Некритическая, или традиционная теория ориентирована на естественные науки и основана на фактах. Она — система высказываний максимально общих формулировок, из которых, соответственно, возможно выведение новых формулировок. Функция такого типа теорий — соединение высказываний с фактами (постановка в контекст, вернее — производство описаний фактов). Теория создает игровое пространство обращения с фактами, а на самом деле — условия открытия фактов, то есть формирование прогнозов (гипотез), создание пространства возможных событий, условие для ориентации в будущих контекстах и так далее.

Но с помощью теорий возможно конструирование не только фактов и контекстов, но и самих теорий и их взаимодействий. Традиционная теория не отвечает на вопрос о своей зависимости от общественных практик, так как остается внутри предзаданных контекстов, в том числе — и в рамках социальных групп (например, сообщество ученых).

Главная проблема традиционных теорий — невозможность рефлексии (они не ставят вопрос о своих контекстах, потому что не могут поставить). Их отличает неспособность проблематизировать ни факты, ни контексты, ни самих себя. И все потому, что — это общественное производство как совокупность индивидуумов:

— преследующих свои цели (конкуренция);

— не умеющих вырваться из общественных связей (зависимость);

— действующих спонтанно (неразумность).

Производство фактов подчинено этим предзаданным условиям и правилам. Но к такому производству присоединяется и производство самого опыта (восприятия и обращения с фактами). Главное, что производство фактов и опыта может быть неразумным (традиционная теория) и разумным (критическая теория).

Таким образом, критическая теория делает предметом своего внимания неразумность/разумность общественных практик как таковых: проблематизация общественного производства обеспечивает критику экономии.
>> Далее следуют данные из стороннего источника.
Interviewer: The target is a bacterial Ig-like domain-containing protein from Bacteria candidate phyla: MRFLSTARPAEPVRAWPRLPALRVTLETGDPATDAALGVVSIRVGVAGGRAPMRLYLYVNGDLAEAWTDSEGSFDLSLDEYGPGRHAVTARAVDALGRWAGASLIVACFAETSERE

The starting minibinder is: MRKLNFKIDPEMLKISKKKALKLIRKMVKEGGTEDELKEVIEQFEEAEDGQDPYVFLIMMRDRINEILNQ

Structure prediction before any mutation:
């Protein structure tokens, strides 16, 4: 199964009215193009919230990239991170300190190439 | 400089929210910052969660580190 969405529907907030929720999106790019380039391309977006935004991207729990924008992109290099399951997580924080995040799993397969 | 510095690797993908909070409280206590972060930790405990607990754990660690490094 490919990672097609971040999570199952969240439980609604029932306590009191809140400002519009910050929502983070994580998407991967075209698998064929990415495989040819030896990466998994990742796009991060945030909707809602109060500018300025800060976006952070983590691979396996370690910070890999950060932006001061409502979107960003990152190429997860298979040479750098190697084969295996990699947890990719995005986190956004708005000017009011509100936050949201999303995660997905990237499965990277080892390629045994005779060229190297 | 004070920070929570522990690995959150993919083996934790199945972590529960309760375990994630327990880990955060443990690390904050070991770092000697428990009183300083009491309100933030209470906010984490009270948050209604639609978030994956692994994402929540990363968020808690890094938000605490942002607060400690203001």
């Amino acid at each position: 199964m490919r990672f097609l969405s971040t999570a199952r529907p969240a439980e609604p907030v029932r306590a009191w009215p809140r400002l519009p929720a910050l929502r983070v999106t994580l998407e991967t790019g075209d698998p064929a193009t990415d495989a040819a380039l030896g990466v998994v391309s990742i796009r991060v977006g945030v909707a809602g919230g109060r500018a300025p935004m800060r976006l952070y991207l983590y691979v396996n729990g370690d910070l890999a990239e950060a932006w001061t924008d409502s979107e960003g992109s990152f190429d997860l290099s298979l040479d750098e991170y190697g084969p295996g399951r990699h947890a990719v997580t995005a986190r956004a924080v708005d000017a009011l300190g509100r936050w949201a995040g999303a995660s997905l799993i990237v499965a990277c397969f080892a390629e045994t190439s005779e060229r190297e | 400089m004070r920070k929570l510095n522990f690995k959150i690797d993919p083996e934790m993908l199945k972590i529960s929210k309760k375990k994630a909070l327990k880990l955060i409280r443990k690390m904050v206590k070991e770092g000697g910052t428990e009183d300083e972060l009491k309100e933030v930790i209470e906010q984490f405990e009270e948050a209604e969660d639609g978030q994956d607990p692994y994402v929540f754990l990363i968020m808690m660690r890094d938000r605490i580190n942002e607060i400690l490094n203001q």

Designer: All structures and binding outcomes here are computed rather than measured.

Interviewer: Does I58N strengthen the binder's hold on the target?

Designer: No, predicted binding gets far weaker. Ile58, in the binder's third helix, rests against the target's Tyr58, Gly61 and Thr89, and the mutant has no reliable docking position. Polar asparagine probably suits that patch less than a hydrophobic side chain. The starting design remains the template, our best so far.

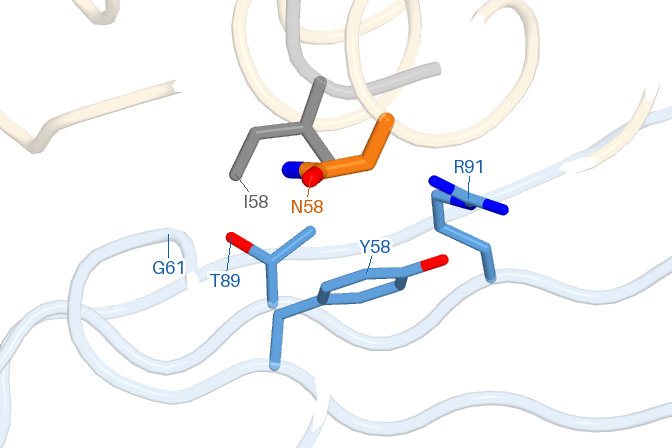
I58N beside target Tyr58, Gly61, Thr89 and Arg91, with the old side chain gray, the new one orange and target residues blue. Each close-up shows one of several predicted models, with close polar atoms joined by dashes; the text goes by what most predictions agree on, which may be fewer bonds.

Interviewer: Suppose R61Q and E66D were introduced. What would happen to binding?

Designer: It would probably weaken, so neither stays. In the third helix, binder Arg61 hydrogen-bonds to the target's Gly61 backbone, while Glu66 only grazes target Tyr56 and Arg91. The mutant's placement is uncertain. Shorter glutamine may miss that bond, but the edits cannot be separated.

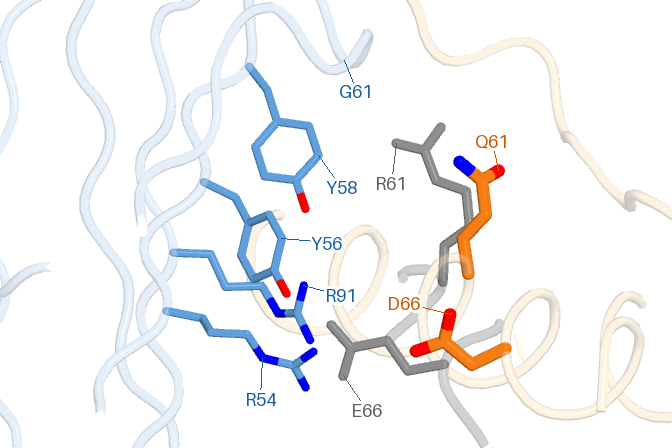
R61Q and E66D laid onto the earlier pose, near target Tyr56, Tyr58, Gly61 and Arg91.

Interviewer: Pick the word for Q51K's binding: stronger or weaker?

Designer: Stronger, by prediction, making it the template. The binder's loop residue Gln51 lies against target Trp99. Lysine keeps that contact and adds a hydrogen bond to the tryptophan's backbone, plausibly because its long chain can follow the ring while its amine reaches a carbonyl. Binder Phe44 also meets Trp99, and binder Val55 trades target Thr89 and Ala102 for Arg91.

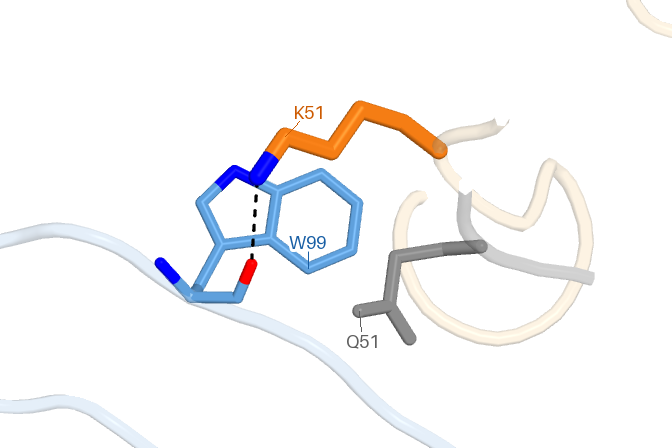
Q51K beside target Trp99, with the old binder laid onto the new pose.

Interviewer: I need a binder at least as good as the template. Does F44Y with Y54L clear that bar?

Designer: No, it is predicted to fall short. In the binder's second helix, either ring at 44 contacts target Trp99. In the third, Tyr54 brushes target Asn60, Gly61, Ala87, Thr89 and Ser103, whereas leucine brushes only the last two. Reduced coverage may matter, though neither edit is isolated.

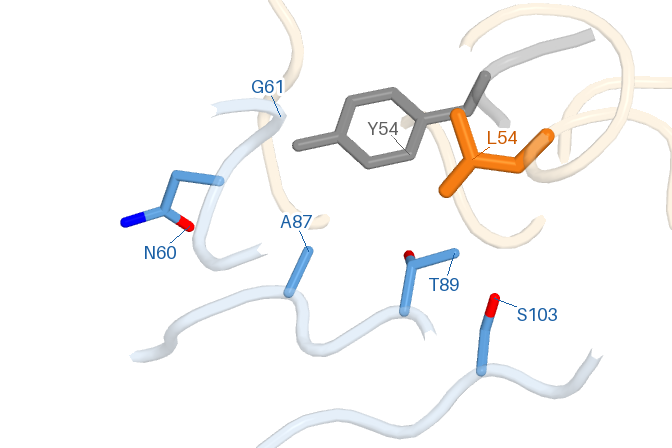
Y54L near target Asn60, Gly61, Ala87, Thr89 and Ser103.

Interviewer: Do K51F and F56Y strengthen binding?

Но критическая теория не просто вклад в критику общества (в таком случае она сама — опять часть общества, которое критикует), но специфическая общественная практика (критическое мышление). Она освобождает от неразумности: осознанное и лучшее будущее (изменение целого как цель) не может опираться на существующее (сохраняющееся-устоявшееся) общество. Но одновременно критическая теория не может не опираться на существующие политические силы и отношения, равно — и ставить себе политические цели. И так как цель — свобода общества, идущего к будущему, то никакой опоры не может быть на пролетариат и пролетарскую революцию.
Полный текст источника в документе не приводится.